Indeed, that may be partly true, but it’s still screwed up, for you could consider any retrograde, pro-religious stance, like denying rights to gays, as a form of political activism that stands up to modernity (or even America’s “sexualized culture,” which includes acceptance of homosexuality).
And if you want to see something truly disturbing, especially in view of the fact that this stuff appears as a regular column in the Times, read Luhrmann’s ending, where she extols the rise of evangelical Christianity and imputes it in part to this kind of “radical” sexuality:
Evangelical churches are gaining converts more rapidly than they are losing any who grew up in the tradition. I’ve always thought that the primary appeal of these churches was the vivid immediacy of their God. The sex manuals remind us that another factor is the sense of being a countercultural activist who sets out to remake the world.
That’s heady stuff. The mainstream churches offer nothing like this edgy rebellion, this nose-thumbing at ordinary expectations. Paradoxically, it may be this invitation that makes what seems like passivity feel so effective.

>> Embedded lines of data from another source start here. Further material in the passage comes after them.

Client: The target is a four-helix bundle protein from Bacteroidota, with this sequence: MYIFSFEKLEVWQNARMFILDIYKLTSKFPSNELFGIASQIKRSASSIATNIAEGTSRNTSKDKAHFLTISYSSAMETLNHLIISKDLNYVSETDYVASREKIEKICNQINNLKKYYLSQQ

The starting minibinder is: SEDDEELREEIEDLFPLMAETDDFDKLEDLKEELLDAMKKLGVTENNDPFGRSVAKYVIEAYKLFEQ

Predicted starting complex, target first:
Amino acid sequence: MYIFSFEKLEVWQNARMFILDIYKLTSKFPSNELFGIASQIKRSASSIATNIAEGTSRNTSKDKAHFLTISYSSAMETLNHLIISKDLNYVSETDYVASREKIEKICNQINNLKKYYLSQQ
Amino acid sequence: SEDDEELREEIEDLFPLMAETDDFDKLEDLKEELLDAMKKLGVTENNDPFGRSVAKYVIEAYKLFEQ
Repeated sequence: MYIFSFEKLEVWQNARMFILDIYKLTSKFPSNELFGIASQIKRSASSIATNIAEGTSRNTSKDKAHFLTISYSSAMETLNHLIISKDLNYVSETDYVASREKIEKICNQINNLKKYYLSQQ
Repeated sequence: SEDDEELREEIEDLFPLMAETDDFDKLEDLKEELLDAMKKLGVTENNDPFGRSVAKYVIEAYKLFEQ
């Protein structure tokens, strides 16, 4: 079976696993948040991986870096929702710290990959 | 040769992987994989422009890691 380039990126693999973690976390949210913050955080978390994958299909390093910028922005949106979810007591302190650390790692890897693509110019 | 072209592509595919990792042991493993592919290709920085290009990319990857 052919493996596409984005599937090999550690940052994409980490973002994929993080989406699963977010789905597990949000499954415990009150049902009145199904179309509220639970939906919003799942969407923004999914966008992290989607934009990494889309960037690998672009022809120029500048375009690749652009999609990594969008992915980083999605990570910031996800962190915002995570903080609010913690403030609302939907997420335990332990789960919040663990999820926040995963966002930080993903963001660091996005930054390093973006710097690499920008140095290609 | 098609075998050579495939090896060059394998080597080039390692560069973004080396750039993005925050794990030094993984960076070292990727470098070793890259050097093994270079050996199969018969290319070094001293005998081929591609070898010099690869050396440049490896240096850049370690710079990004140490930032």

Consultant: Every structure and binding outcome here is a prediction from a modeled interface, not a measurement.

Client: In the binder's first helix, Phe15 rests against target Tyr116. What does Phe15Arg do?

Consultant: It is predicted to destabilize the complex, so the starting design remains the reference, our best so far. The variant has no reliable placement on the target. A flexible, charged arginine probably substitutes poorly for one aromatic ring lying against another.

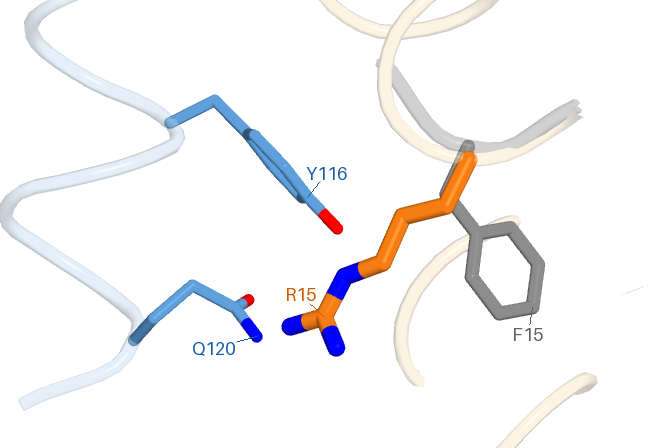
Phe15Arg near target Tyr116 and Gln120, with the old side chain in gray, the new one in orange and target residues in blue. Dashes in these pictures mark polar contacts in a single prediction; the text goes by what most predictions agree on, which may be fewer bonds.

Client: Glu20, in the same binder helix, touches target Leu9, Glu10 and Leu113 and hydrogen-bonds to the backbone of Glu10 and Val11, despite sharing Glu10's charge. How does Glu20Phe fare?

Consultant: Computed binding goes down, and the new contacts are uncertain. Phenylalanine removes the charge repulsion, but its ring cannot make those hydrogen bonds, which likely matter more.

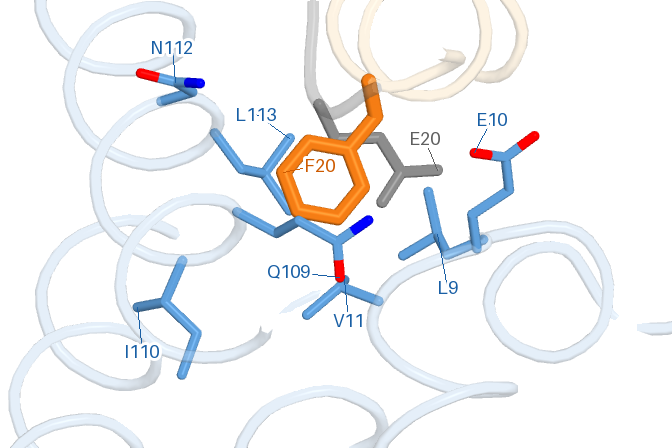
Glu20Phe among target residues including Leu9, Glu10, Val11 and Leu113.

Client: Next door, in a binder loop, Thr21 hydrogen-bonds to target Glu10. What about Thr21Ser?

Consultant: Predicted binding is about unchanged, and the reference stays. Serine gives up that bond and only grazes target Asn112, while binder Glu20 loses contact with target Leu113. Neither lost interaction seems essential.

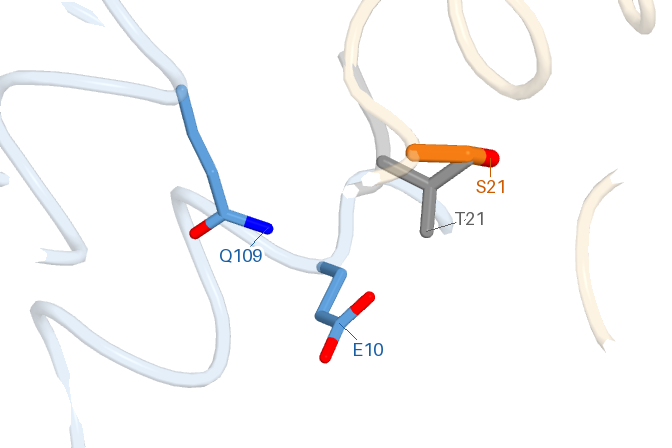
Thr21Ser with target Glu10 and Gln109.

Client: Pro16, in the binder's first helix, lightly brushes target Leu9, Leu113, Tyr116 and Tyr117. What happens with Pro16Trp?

“Heady stuff”? Maybe in Luhrmann’s world, but not in the world of enlightened people. What we have here is simple apologetics, and an inversion of worldview that makes Luhrmann see repression and submission as “radical acts.”
I’m not sure why the Times continues to publish this kind of stuff, but I do know this: they should allow a secularist the same type of column to counteract the drivel regularly peddled by Luhrmann.